Interestingly, immunostaining was observed both in chondrocytes and in mesenchymal cells in the cartilage. The immunostaining pattern of the hyaline cartilage showed high NPR-C expression in mesenchymal cells, especially those in the perichondrium, and low expression in matured chondrocytes. The hyaline cartilage grows as a result of the secretion of characteristic cartilage proteoglycans from chondrocytes at first, but the main way of cartilage growth changes to what is called the appositional growth with development. That is, the mesenchymal cells in the perichondrium differentiate to the chondrocytes; thus the hyaline cartilage grows by adding chondrocytes from the outside. We hypothesized that NPR-C expression is associated with chondrogenic differentiation. The mouse embryonal carcinoma-derived clonal cell line ATDC5 has been employed to prove this hypothesis. ATDC5 cells exhibit a fibroblastic, mesenchymal morphology, but the chondrogenic differentiation is induced by insulin stimulation. Immunoblot analysis indicated that NPR-C expression was intensively seen in the undifferentiated ATDC5 cells but decreased in the differentiated cells. This result has clarified the hypothesis. Hagiwara et al. (12) revealed the absence of NPR-C in the chondrocytes in rat xiphoid cartilage and the marked increase in its expression during in vitro culture, indicating that the dedifferentiated chondrocytes come to express NPR-C. Here we demonstrated downregulation of NPR-C expression during chondrogenic differentiation; that is, undifferentiated chondrocytes as well as dedifferentiated chondrocytes express NPR-C. Thus NPR-C is considered to be a useful marker representing the chondrocytes in an undifferentiated or dedifferentiated stage. Although the role of NPR-C in chondrogenic differentiation remains unclear, the natriuretic peptide system may be involved in endochondral bone formation as well as in osteoblastic differentiation (16).

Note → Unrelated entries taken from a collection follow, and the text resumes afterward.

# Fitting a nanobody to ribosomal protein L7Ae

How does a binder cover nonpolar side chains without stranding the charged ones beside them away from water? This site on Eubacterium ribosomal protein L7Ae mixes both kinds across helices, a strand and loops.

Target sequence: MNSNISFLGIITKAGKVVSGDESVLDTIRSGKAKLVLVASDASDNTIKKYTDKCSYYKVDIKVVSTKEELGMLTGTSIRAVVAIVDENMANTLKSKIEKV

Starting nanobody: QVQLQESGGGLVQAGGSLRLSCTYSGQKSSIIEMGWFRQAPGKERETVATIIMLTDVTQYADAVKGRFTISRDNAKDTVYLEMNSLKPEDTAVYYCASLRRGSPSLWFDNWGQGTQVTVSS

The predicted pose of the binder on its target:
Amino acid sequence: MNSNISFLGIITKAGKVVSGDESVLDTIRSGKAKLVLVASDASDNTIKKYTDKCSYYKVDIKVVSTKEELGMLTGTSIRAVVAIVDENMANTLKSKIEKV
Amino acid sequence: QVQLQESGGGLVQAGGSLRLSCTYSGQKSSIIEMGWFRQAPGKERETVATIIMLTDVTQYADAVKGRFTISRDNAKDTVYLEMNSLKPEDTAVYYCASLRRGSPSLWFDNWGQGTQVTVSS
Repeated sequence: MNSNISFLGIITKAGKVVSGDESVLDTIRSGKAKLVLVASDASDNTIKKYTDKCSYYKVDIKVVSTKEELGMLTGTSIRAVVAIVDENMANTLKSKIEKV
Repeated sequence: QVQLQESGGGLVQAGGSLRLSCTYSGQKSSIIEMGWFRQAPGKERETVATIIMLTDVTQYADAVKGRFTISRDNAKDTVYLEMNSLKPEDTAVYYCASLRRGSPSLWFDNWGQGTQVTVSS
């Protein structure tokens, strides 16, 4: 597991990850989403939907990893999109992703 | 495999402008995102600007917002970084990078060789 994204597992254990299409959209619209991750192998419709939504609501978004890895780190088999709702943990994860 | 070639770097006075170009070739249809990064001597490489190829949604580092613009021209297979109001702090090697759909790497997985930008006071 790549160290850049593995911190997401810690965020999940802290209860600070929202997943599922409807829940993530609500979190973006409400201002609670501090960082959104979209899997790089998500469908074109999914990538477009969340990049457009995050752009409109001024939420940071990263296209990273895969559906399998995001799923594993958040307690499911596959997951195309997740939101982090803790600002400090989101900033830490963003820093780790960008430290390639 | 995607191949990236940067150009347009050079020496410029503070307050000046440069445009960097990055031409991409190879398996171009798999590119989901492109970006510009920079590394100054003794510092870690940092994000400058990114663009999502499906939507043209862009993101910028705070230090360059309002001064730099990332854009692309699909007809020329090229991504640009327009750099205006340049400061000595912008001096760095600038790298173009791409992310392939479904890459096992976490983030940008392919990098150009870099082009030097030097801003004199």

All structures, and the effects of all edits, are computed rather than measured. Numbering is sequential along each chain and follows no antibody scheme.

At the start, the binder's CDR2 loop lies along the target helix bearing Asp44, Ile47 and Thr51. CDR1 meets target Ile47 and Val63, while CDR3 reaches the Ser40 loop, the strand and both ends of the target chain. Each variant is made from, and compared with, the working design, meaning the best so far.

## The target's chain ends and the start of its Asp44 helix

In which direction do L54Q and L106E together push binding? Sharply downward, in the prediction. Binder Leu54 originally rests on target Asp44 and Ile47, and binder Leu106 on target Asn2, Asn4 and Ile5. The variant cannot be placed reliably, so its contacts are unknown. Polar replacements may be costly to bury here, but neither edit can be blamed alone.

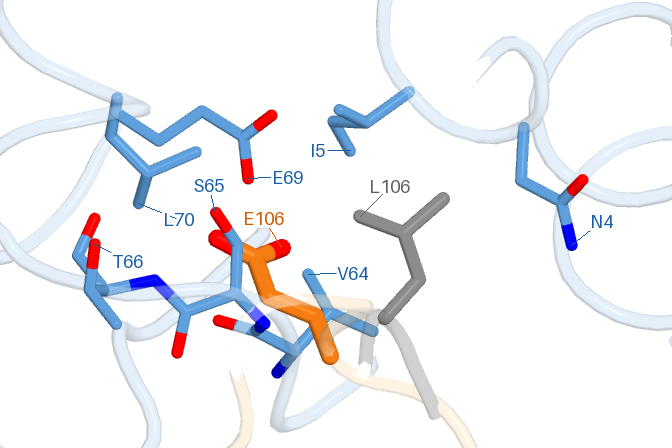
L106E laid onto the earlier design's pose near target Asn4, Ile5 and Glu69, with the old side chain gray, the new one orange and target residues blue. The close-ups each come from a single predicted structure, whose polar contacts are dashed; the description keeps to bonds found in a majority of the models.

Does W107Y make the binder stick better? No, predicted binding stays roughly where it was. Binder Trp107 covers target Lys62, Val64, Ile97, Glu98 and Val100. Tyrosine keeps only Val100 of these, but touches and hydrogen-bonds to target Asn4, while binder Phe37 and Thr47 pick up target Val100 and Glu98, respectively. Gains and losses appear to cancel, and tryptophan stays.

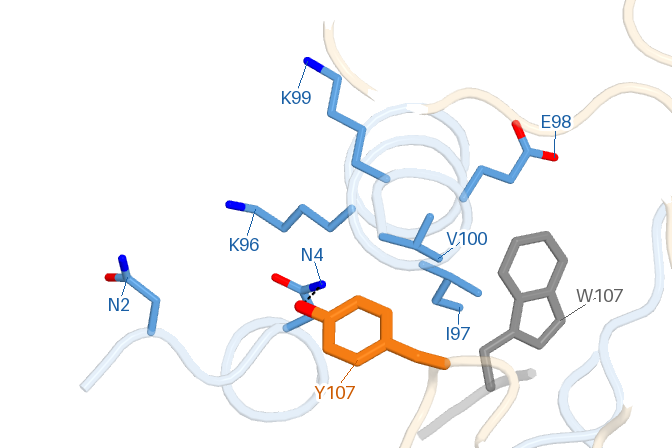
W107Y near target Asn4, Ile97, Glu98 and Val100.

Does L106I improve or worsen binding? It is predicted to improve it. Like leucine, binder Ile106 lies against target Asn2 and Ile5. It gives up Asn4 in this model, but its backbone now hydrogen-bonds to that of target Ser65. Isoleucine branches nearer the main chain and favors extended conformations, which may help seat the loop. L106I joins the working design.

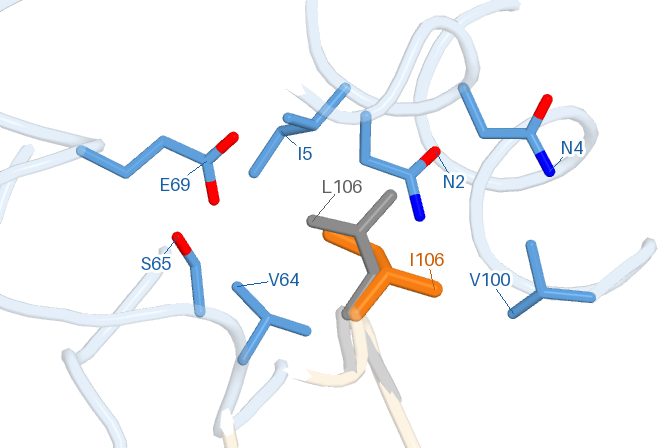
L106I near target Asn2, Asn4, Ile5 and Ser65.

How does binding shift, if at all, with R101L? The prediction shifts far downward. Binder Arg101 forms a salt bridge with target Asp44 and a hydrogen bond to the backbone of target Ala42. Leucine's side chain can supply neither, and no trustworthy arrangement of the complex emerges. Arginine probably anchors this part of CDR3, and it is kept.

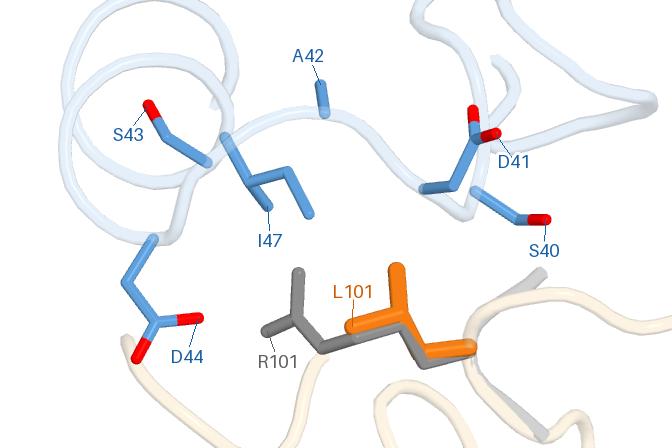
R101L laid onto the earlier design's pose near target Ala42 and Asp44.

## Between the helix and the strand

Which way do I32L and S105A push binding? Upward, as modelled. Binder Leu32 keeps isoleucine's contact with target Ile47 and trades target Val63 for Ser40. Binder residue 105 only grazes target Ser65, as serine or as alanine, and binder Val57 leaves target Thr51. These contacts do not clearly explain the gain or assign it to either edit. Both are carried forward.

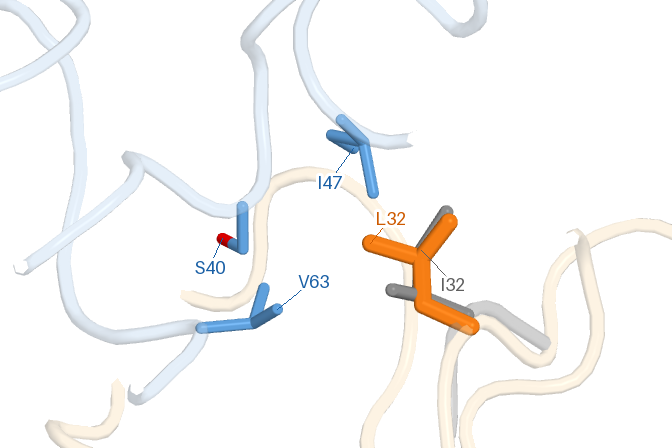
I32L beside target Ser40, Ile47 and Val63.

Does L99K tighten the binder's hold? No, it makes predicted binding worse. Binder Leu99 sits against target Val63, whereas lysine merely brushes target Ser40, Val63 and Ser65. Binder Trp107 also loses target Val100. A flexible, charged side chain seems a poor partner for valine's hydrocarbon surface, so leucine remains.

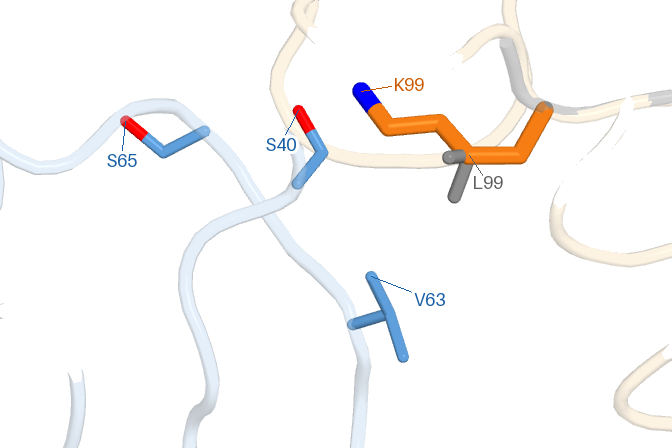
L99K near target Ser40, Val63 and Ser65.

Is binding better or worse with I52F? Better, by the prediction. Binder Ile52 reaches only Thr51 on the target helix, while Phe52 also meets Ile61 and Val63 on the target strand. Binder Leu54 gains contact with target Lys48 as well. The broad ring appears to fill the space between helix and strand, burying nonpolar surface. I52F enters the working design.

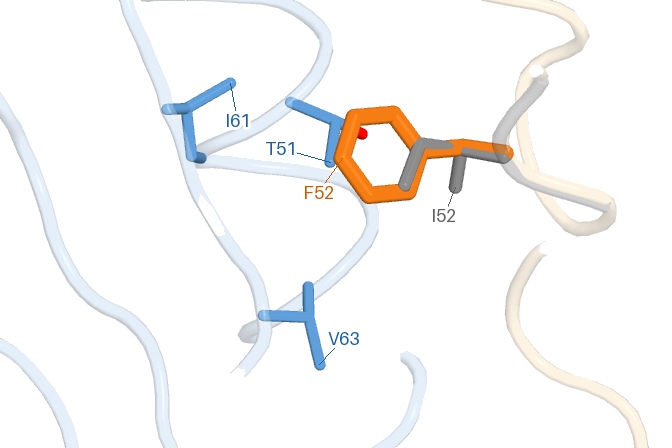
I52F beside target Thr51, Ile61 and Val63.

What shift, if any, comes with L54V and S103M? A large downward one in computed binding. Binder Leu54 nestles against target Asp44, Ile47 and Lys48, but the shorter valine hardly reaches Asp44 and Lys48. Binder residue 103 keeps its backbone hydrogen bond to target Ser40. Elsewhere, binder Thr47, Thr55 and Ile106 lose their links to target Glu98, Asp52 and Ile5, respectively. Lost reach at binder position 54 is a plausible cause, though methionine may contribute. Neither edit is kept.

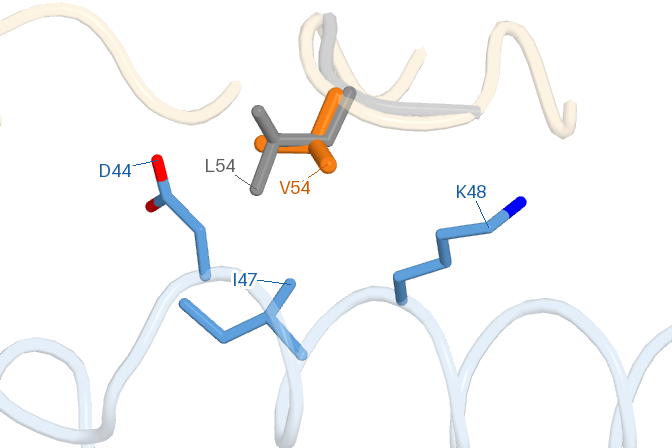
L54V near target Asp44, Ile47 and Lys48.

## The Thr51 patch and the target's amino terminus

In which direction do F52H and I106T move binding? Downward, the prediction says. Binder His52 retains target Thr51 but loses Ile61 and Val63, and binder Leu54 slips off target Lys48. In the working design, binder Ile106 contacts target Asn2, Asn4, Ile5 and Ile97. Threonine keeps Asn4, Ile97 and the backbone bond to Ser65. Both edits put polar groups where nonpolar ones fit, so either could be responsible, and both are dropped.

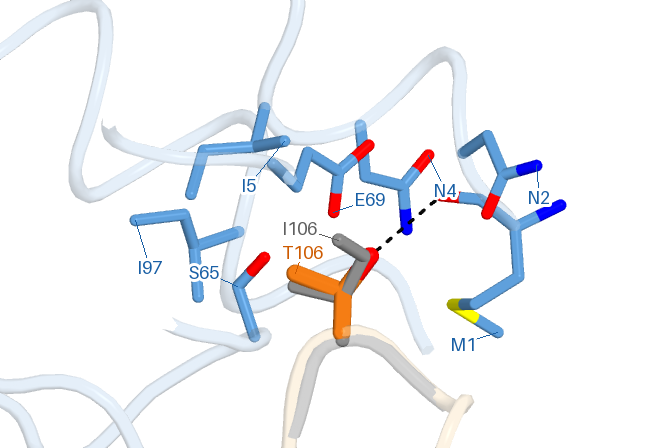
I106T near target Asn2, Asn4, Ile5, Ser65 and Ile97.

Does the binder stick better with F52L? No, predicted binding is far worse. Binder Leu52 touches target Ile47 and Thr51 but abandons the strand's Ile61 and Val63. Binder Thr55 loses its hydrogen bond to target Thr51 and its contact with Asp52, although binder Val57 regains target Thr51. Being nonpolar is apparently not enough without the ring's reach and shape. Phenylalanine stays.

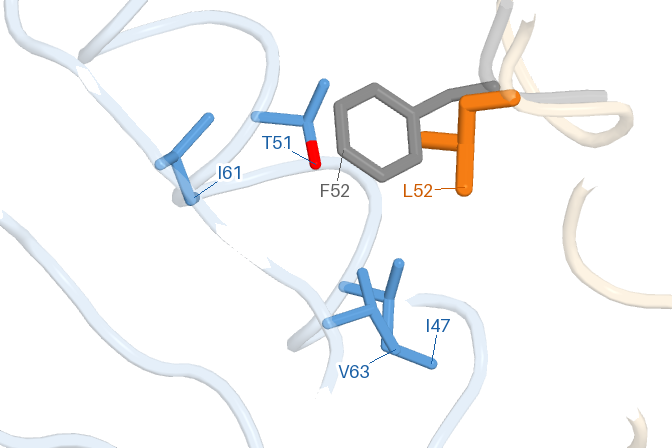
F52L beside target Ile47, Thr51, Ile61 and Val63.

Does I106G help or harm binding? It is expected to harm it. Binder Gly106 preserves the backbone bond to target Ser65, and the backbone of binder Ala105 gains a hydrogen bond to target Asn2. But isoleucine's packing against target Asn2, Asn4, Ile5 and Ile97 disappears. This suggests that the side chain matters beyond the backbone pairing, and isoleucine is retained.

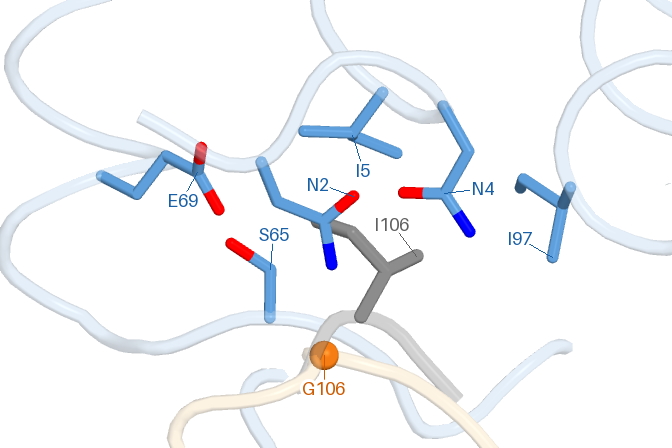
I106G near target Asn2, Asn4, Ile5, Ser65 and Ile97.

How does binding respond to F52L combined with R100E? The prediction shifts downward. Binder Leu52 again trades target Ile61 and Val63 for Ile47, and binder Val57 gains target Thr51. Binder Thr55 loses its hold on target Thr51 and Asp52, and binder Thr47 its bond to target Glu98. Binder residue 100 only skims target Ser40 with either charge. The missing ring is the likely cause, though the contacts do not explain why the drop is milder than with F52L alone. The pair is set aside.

We have produced the anti-NPR-C antibody and examined the localization of NPR-C in the rat lung and trachea using the antibody. Immunoreactivity with human NPR-C is a quite important property for the pathological analysis of the NPR-C protein. Further investigations may lead to a better understanding of the biological functions or the signal transduction mechanism of NPR-C that was originally thought to be just a clearance receptor for natriuretic peptides.